Provided records =>
──────

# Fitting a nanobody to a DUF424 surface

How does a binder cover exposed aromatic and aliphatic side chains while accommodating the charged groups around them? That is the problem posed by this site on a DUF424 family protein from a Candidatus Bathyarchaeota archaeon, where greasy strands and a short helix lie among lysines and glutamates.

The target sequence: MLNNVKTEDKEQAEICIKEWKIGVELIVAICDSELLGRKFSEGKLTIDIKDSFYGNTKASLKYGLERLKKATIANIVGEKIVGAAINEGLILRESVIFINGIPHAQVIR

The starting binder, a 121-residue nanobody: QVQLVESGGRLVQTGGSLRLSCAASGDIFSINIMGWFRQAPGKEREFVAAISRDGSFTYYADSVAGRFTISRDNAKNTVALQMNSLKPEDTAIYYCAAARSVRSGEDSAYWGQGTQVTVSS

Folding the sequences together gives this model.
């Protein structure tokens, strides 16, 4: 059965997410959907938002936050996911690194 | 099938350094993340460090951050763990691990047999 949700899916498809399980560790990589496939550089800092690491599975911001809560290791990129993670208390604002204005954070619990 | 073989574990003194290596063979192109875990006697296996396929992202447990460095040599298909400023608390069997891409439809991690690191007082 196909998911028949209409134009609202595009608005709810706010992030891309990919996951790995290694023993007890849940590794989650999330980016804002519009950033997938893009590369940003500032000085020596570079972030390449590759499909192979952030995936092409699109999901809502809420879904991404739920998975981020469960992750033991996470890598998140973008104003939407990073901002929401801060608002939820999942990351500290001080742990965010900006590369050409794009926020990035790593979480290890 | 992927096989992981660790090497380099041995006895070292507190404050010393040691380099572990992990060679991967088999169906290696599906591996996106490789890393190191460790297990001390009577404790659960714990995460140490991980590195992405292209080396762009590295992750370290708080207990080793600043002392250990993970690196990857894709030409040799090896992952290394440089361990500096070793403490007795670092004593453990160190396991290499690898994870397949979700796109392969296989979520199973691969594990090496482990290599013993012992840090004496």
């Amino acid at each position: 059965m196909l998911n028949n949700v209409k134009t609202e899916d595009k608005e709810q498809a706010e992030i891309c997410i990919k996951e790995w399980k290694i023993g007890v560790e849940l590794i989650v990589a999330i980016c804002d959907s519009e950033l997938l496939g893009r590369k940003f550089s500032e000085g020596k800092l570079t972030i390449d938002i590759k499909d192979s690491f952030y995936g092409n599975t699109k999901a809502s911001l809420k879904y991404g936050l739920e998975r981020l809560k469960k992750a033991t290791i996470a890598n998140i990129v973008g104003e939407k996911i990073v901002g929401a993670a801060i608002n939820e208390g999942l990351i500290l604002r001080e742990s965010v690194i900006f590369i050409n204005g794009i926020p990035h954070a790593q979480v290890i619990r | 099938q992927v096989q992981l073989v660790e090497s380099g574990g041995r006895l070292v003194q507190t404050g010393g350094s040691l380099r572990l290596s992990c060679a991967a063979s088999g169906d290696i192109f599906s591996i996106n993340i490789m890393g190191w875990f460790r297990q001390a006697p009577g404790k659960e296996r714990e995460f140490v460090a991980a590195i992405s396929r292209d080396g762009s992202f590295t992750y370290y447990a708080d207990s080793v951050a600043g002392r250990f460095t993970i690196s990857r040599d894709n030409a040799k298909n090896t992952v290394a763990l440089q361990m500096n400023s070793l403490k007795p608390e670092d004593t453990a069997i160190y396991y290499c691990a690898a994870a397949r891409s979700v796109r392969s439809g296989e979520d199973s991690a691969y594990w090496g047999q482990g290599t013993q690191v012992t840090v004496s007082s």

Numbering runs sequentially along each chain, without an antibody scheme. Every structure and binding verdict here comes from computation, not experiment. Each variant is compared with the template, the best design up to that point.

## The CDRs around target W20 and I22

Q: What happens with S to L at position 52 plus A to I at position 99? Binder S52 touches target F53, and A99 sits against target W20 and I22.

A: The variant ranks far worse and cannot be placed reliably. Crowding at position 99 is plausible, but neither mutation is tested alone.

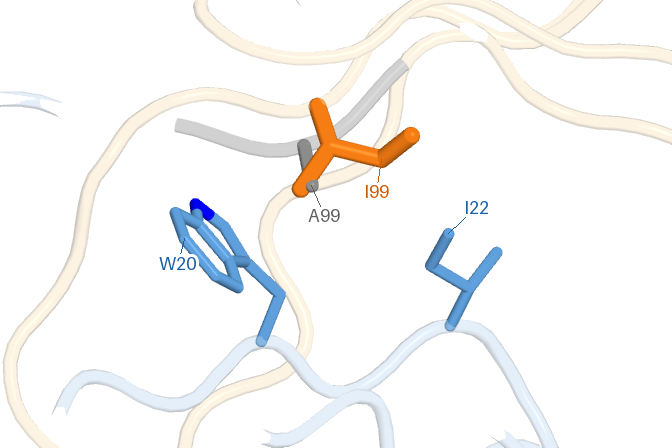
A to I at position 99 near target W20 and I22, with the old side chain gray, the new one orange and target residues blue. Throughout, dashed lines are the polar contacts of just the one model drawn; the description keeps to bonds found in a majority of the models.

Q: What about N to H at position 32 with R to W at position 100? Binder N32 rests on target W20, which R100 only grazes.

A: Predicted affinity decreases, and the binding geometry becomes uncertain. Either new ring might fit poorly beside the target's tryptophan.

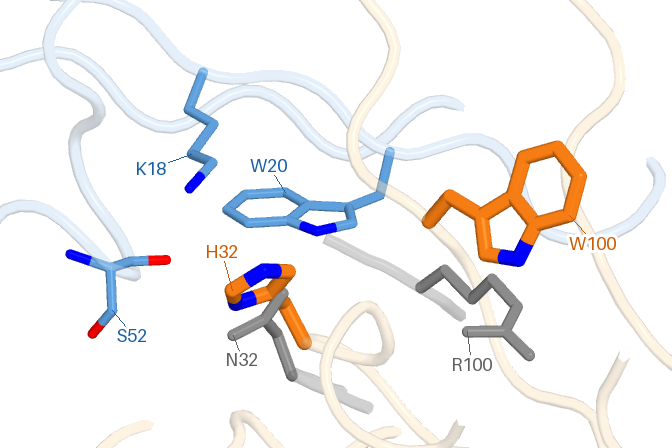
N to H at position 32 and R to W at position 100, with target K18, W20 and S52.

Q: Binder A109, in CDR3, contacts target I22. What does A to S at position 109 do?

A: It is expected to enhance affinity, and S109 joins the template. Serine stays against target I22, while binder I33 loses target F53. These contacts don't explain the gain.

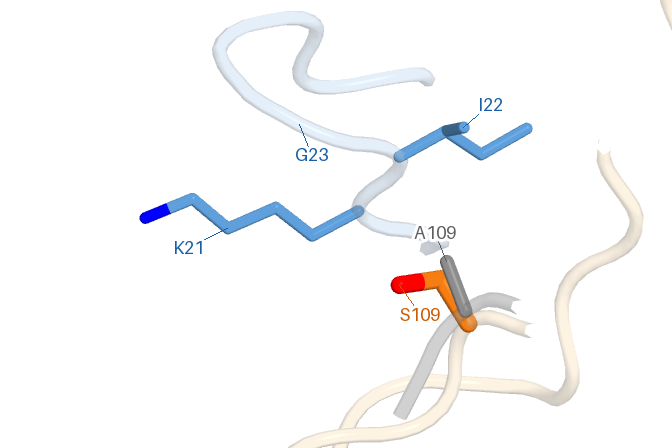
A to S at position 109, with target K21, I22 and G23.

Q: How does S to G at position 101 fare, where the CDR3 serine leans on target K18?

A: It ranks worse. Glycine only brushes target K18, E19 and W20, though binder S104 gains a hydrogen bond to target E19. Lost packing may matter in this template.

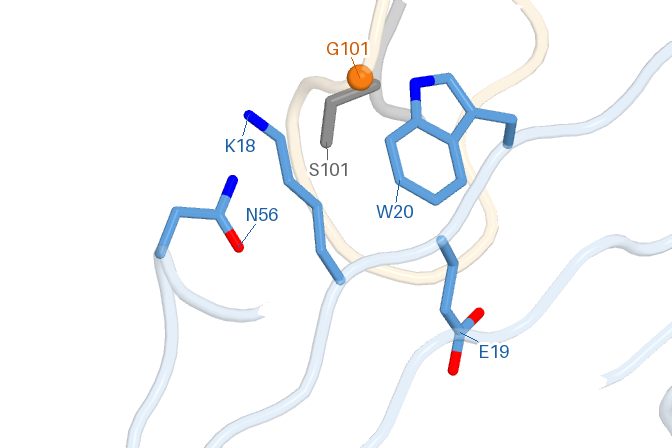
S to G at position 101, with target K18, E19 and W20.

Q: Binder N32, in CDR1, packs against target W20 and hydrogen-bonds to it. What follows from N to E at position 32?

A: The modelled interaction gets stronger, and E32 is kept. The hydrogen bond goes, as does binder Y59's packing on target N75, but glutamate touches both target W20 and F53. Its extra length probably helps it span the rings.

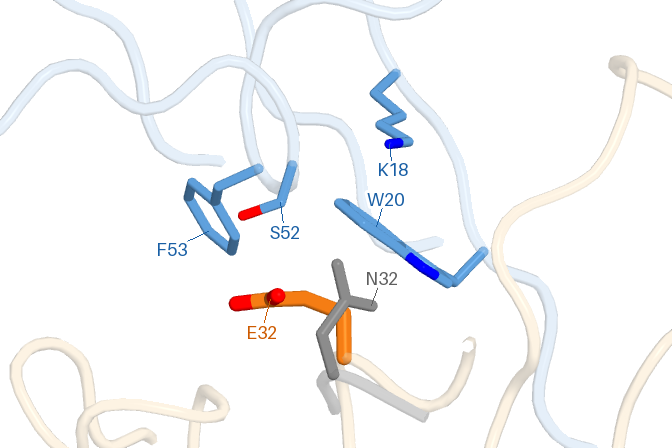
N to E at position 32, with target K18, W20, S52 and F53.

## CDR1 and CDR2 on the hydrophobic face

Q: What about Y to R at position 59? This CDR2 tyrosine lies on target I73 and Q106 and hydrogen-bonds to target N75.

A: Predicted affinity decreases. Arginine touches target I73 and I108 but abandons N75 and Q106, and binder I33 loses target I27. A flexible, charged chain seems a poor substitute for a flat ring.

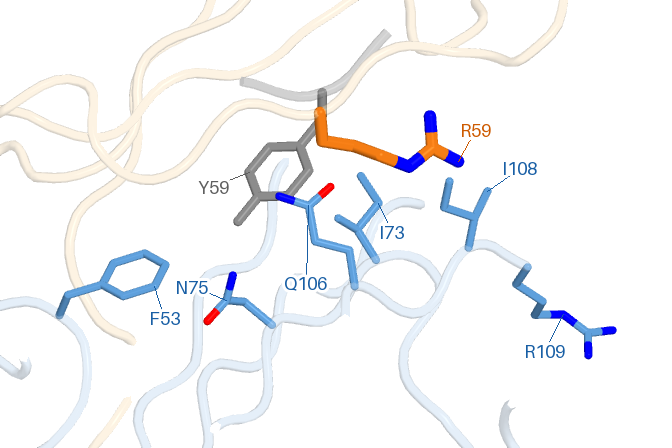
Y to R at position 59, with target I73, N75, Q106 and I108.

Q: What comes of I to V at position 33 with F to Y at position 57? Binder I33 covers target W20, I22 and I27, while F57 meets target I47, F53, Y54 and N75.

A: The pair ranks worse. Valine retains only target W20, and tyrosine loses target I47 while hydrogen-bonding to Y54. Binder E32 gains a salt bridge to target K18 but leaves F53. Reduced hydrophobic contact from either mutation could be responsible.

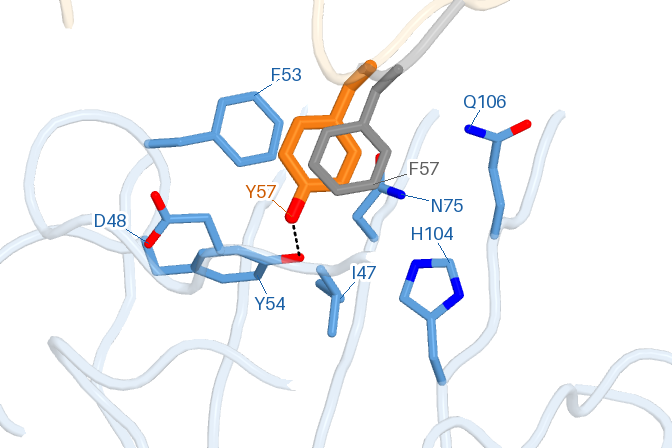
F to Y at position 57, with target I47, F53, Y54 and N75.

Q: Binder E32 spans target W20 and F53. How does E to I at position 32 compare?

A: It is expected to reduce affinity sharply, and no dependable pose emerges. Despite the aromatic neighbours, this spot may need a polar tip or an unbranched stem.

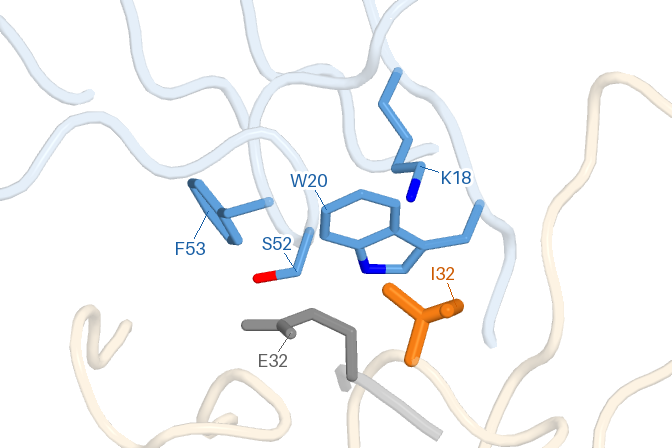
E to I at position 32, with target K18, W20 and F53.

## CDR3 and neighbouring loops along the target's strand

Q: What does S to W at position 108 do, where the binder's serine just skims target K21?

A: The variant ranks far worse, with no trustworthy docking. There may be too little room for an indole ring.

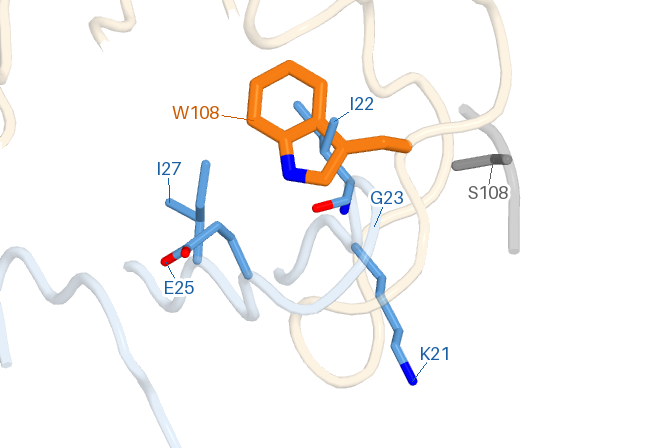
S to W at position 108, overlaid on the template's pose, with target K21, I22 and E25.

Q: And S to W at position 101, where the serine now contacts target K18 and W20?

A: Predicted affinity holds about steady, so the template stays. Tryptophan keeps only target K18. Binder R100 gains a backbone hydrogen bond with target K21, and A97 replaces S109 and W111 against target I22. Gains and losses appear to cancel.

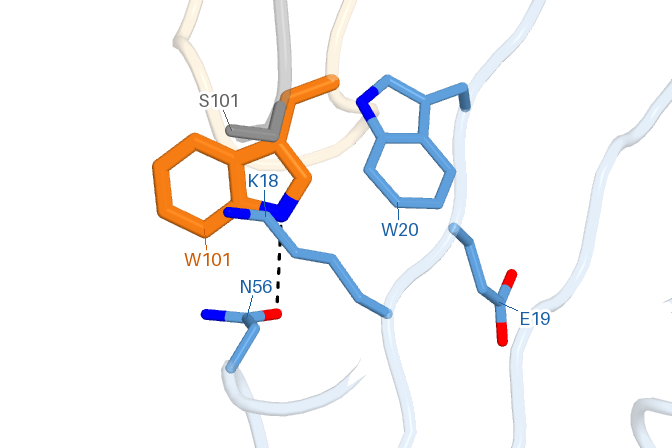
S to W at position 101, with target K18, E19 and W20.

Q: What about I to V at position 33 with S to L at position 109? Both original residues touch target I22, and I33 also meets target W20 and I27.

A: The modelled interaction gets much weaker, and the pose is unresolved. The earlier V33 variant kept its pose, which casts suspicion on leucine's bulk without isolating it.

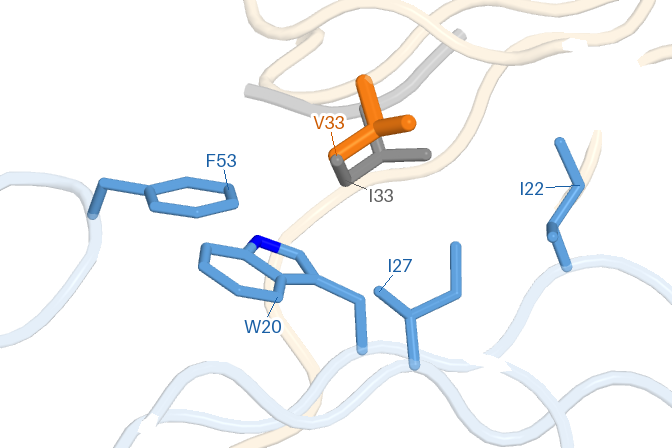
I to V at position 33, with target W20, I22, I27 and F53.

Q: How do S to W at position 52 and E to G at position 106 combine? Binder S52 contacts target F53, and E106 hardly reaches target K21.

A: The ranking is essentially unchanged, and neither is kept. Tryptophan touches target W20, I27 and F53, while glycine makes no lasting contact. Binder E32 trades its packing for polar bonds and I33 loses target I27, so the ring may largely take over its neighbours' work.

──────

Without the pictures, reproduce the entries exactly.

Answer space =>
# Fitting a nanobody to a DUF424 surface

How does a binder cover exposed aromatic and aliphatic side chains while accommodating the charged groups around them? That is the problem posed by this site on a DUF424 family protein from a Candidatus Bathyarchaeota archaeon, where greasy strands and a short helix lie among lysines and glutamates.

The target sequence: MLNNVKTEDKEQAEICIKEWKIGVELIVAICDSELLGRKFSEGKLTIDIKDSFYGNTKASLKYGLERLKKATIANIVGEKIVGAAINEGLILRESVIFINGIPHAQVIR

The starting binder, a 121-residue nanobody: QVQLVESGGRLVQTGGSLRLSCAASGDIFSINIMGWFRQAPGKEREFVAAISRDGSFTYYADSVAGRFTISRDNAKNTVALQMNSLKPEDTAIYYCAAARSVRSGEDSAYWGQGTQVTVSS

Folding the sequences together gives this model.
């Protein structure tokens, strides 16, 4: 059965997410959907938002936050996911690194 | 099938350094993340460090951050763990691990047999 949700899916498809399980560790990589496939550089800092690491599975911001809560290791990129993670208390604002204005954070619990 | 073989574990003194290596063979192109875990006697296996396929992202447990460095040599298909400023608390069997891409439809991690690191007082 196909998911028949209409134009609202595009608005709810706010992030891309990919996951790995290694023993007890849940590794989650999330980016804002519009950033997938893009590369940003500032000085020596570079972030390449590759499909192979952030995936092409699109999901809502809420879904991404739920998975981020469960992750033991996470890598998140973008104003939407990073901002929401801060608002939820999942990351500290001080742990965010900006590369050409794009926020990035790593979480290890 | 992927096989992981660790090497380099041995006895070292507190404050010393040691380099572990992990060679991967088999169906290696599906591996996106490789890393190191460790297990001390009577404790659960714990995460140490991980590195992405292209080396762009590295992750370290708080207990080793600043002392250990993970690196990857894709030409040799090896992952290394440089361990500096070793403490007795670092004593453990160190396991290499690898994870397949979700796109392969296989979520199973691969594990090496482990290599013993012992840090004496």
């Amino acid at each position: 059965m196909l998911n028949n949700v209409k134009t609202e899916d595009k608005e709810q498809a706010e992030i891309c997410i990919k996951e790995w399980k290694i023993g007890v560790e849940l590794i989650v990589a999330i980016c804002d959907s519009e950033l997938l496939g893009r590369k940003f550089s500032e000085g020596k800092l570079t972030i390449d938002i590759k499909d192979s690491f952030y995936g092409n599975t699109k999901a809502s911001l809420k879904y991404g936050l739920e998975r981020l809560k469960k992750a033991t290791i996470a890598n998140i990129v973008g104003e939407k996911i990073v901002g929401a993670a801060i608002n939820e208390g999942l990351i500290l604002r001080e742990s965010v690194i900006f590369i050409n204005g794009i926020p990035h954070a790593q979480v290890i619990r | 099938q992927v096989q992981l073989v660790e090497s380099g574990g041995r006895l070292v003194q507190t404050g010393g350094s040691l380099r572990l290596s992990c060679a991967a063979s088999g169906d290696i192109f599906s591996i996106n993340i490789m890393g190191w875990f460790r297990q001390a006697p009577g404790k659960e296996r714990e995460f140490v460090a991980a590195i992405s396929r292209d080396g762009s992202f590295t992750y370290y447990a708080d207990s080793v951050a600043g002392r250990f460095t993970i690196s990857r040599d894709n030409a040799k298909n090896t992952v290394a763990l440089q361990m500096n400023s070793l403490k007795p608390e670092d004593t453990a069997i160190y396991y290499c691990a690898a994870a397949r891409s979700v796109r392969s439809g296989e979520d199973s991690a691969y594990w090496g047999q482990g290599t013993q690191v012992t840090v004496s007082s």

Numbering runs sequentially along each chain, without an antibody scheme. Every structure and binding verdict here comes from computation, not experiment. Each variant is compared with the template, the best design up to that point.

## The CDRs around target W20 and I22

Q: What happens with S to L at position 52 plus A to I at position 99? Binder S52 touches target F53, and A99 sits against target W20 and I22.

A: The variant ranks far worse and cannot be placed reliably. Crowding at position 99 is plausible, but neither mutation is tested alone.

A to I at position 99 near target W20 and I22, with the old side chain gray, the new one orange and target residues blue. Throughout, dashed lines are the polar contacts of just the one model drawn; the description keeps to bonds found in a majority of the models.

Q: What about N to H at position 32 with R to W at position 100? Binder N32 rests on target W20, which R100 only grazes.

A: Predicted affinity decreases, and the binding geometry becomes uncertain. Either new ring might fit poorly beside the target's tryptophan.

N to H at position 32 and R to W at position 100, with target K18, W20 and S52.

Q: Binder A109, in CDR3, contacts target I22. What does A to S at position 109 do?

A: It is expected to enhance affinity, and S109 joins the template. Serine stays against target I22, while binder I33 loses target F53. These contacts don't explain the gain.

A to S at position 109, with target K21, I22 and G23.

Q: How does S to G at position 101 fare, where the CDR3 serine leans on target K18?

A: It ranks worse. Glycine only brushes target K18, E19 and W20, though binder S104 gains a hydrogen bond to target E19. Lost packing may matter in this template.

S to G at position 101, with target K18, E19 and W20.

Q: Binder N32, in CDR1, packs against target W20 and hydrogen-bonds to it. What follows from N to E at position 32?

A: The modelled interaction gets stronger, and E32 is kept. The hydrogen bond goes, as does binder Y59's packing on target N75, but glutamate touches both target W20 and F53. Its extra length probably helps it span the rings.

N to E at position 32, with target K18, W20, S52 and F53.

## CDR1 and CDR2 on the hydrophobic face

Q: What about Y to R at position 59? This CDR2 tyrosine lies on target I73 and Q106 and hydrogen-bonds to target N75.

A: Predicted affinity decreases. Arginine touches target I73 and I108 but abandons N75 and Q106, and binder I33 loses target I27. A flexible, charged chain seems a poor substitute for a flat ring.

Y to R at position 59, with target I73, N75, Q106 and I108.

Q: What comes of I to V at position 33 with F to Y at position 57? Binder I33 covers target W20, I22 and I27, while F57 meets target I47, F53, Y54 and N75.

A: The pair ranks worse. Valine retains only target W20, and tyrosine loses target I47 while hydrogen-bonding to Y54. Binder E32 gains a salt bridge to target K18 but leaves F53. Reduced hydrophobic contact from either mutation could be responsible.

F to Y at position 57, with target I47, F53, Y54 and N75.

Q: Binder E32 spans target W20 and F53. How does E to I at position 32 compare?

A: It is expected to reduce affinity sharply, and no dependable pose emerges. Despite the aromatic neighbours, this spot may need a polar tip or an unbranched stem.

E to I at position 32, with target K18, W20 and F53.

## CDR3 and neighbouring loops along the target's strand

Q: What does S to W at position 108 do, where the binder's serine just skims target K21?

A: The variant ranks far worse, with no trustworthy docking. There may be too little room for an indole ring.

S to W at position 108, overlaid on the template's pose, with target K21, I22 and E25.

Q: And S to W at position 101, where the serine now contacts target K18 and W20?

A: Predicted affinity holds about steady, so the template stays. Tryptophan keeps only target K18. Binder R100 gains a backbone hydrogen bond with target K21, and A97 replaces S109 and W111 against target I22. Gains and losses appear to cancel.

S to W at position 101, with target K18, E19 and W20.

Q: What about I to V at position 33 with S to L at position 109? Both original residues touch target I22, and I33 also meets target W20 and I27.

A: The modelled interaction gets much weaker, and the pose is unresolved. The earlier V33 variant kept its pose, which casts suspicion on leucine's bulk without isolating it.

I to V at position 33, with target W20, I22, I27 and F53.

Q: How do S to W at position 52 and E to G at position 106 combine? Binder S52 contacts target F53, and E106 hardly reaches target K21.

A: The ranking is essentially unchanged, and neither is kept. Tryptophan touches target W20, I27 and F53, while glycine makes no lasting contact. Binder E32 trades its packing for polar bonds and I33 loses target I27, so the ring may largely take over its neighbours' work.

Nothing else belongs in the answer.